После смерти отца я поспрашивал прислугу, и один старик все-таки вспомнил некого Леона. Léon le juif, Леона-еврея, как все в доме его называли, от моего дедушки, который терпеть не мог евреев, до повара и горничных. «Но, – говоря словами того же старого повара, – это было очень давно, еще до того, как твои родители познакомились». Я понял, что пытаться выудить из нашего повара что-то еще – все равно что зубы рвать, и решил бросить тему: подумал, что расспрошу попозже, чтобы он не думал, что я его допрашиваю. Я спросил его о немцах, которые заняли наш дом, зная, что разговор об этих днях может снова навести нас на Леона, однако он ответил только, что немцы были de vrais gentlemen, настоящими джентльменами – оставляли щедрые чаевые и относились к моим родственникам с исключительным уважением, не то что тот старый еврей, сказал он, вспомнив, что я спрашивал его о Леоне. Повар был последним в нашем доме, кто знал Леона, но после смерти отца он ушел на пенсию и вернулся на север, где его следы затерялись.

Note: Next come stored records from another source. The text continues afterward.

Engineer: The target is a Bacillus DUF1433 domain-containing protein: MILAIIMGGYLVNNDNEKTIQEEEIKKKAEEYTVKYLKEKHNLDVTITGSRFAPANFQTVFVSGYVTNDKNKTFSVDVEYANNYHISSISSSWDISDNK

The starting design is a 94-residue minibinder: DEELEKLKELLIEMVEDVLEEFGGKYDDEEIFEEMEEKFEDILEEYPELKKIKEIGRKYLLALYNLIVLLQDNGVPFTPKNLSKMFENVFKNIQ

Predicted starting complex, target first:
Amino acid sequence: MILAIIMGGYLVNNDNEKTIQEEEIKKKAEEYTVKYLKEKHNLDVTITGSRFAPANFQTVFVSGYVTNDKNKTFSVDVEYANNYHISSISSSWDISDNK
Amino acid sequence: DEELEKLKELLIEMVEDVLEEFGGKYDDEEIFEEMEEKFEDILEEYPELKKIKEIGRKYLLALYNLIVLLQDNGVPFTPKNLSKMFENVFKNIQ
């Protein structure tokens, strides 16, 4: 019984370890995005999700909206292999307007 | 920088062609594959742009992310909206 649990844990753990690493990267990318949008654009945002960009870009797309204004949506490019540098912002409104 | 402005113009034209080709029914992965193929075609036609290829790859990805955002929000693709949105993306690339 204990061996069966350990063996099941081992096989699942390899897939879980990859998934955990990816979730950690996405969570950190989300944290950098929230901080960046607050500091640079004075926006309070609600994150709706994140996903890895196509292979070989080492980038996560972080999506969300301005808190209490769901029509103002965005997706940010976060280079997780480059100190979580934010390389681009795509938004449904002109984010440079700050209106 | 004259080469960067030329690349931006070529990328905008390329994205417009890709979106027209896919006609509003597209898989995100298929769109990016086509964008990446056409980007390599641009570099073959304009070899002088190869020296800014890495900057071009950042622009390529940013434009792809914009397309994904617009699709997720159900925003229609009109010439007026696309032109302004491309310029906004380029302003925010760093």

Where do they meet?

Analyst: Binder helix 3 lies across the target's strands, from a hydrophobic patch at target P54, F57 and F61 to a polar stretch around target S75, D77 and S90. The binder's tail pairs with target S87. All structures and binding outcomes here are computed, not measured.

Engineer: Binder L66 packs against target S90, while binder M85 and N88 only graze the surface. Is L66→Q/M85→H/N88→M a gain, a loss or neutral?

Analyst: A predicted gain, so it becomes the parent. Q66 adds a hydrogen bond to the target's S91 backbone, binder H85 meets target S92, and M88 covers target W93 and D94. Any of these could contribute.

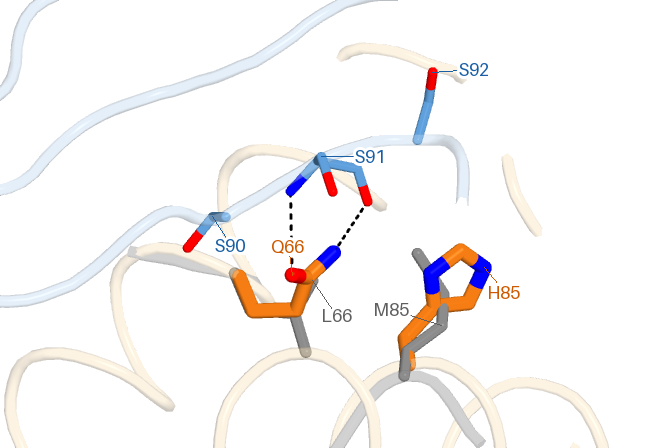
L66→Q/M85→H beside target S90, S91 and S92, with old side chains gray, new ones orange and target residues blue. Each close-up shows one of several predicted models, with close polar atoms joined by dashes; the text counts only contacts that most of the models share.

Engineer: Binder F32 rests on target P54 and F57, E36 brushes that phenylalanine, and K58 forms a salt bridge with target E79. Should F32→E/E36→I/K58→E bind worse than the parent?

После смерти матери я решил разобрать семейный архив, но ничего об этом еврее не нашел. Я не мог понять одного: почему отец держал ноты под замком и почему он назвал меня Леоном. Что случилось с моим тезкой? Я надеялся найти дневник или школьный журнал отца. Но отец никогда не вел дневника. Среди его бумаг я, правда, нашел дипломы, и свидетельства, и бесчисленные ноты – некоторые на такой хрупкой, окислившейся бумаге, что она рассыпалась от прикосновения. Однако странно, что я никогда не видел его перелистывающим эти ноты. Бывало, услышав пианистов по радио, он критиковал их игру, говоря: «Все равно что на машинке печатает». А об одном всемирно известном пианисте он сказал: «Замечательный пианист, но плохой музыкант».
Я понятия не имею, как он изменился, начав юридическую практику, и почему бросил карьеру музыканта. Или, говоря начистоту, я так никогда и не узнал человека, который скрывался за фасадом, выстроенным моим отцом. Я знал только юриста, но пианиста не видел; я с ним не жил и не встречался. И меня до сих пор убивает то, что я не знал этого пианиста и не разговаривал с ним. Человек, которого я знал, был его второй личностью. Подозреваю, у всех нас есть первые личности, и вторые личности, и, возможно, третьи, четвертые и пятые личности, и еще многие промежуточные варианты.